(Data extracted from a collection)
==========
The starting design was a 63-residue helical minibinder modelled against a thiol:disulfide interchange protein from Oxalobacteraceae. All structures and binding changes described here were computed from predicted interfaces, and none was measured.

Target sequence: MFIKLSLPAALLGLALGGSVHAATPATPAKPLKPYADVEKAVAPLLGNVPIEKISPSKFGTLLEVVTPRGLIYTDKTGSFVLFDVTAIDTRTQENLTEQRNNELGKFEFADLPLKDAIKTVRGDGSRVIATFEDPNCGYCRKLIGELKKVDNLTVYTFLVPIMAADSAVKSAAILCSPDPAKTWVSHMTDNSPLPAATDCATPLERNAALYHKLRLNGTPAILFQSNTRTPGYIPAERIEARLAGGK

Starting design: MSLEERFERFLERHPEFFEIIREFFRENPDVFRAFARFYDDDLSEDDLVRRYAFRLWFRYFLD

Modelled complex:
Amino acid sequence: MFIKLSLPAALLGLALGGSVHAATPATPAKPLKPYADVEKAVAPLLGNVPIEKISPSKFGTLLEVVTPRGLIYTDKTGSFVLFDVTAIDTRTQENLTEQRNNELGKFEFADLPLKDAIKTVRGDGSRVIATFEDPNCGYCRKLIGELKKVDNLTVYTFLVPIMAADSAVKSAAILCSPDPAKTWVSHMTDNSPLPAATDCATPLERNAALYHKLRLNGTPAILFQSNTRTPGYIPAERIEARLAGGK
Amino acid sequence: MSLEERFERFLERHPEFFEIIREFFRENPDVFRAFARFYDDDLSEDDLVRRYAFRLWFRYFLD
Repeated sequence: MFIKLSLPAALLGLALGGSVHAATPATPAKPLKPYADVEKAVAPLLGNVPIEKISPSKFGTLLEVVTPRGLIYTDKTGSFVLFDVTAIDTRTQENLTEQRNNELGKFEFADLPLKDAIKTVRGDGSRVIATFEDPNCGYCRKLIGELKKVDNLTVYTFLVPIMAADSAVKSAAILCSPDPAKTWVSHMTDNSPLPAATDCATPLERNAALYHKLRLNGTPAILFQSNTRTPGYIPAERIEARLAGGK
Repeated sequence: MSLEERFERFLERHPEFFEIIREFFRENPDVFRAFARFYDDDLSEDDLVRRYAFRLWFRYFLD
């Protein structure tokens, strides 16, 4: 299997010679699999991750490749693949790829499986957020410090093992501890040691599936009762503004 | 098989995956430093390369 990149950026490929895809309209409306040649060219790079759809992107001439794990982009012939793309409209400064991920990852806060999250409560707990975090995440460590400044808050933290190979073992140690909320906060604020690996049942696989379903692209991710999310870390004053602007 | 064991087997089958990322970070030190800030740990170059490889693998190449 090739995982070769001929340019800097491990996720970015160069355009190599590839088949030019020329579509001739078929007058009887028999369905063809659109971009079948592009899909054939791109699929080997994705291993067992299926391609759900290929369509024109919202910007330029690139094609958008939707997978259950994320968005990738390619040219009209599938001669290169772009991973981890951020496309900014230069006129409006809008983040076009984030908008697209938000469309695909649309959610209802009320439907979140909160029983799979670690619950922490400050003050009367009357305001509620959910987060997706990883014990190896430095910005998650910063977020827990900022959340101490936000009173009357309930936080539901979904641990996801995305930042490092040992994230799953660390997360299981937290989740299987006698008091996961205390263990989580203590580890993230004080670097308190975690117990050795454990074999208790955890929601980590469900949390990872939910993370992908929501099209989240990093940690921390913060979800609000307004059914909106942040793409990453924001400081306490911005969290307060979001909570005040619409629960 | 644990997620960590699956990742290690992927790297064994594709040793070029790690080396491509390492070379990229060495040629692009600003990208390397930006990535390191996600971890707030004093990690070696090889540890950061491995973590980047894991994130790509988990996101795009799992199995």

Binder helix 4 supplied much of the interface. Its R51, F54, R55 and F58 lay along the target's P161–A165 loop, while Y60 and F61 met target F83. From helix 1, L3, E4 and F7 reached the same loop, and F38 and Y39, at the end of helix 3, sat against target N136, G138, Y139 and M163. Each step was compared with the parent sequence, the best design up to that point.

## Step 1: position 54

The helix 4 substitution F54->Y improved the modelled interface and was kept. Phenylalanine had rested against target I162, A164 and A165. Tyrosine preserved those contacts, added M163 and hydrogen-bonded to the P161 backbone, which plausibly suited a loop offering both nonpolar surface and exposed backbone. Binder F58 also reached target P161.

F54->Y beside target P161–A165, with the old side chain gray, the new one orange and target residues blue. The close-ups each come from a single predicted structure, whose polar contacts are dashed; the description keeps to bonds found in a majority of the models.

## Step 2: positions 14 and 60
==========
If a line in the records contains the word "Repeated", copy it.

**REPLY**
Repeated sequence: MFIKLSLPAALLGLALGGSVHAATPATPAKPLKPYADVEKAVAPLLGNVPIEKISPSKFGTLLEVVTPRGLIYTDKTGSFVLFDVTAIDTRTQENLTEQRNNELGKFEFADLPLKDAIKTVRGDGSRVIATFEDPNCGYCRKLIGELKKVDNLTVYTFLVPIMAADSAVKSAAILCSPDPAKTWVSHMTDNSPLPAATDCATPLERNAALYHKLRLNGTPAILFQSNTRTPGYIPAERIEARLAGGK
Repeated sequence: MSLEERFERFLERHPEFFEIIREFFRENPDVFRAFARFYDDDLSEDDLVRRYAFRLWFRYFLD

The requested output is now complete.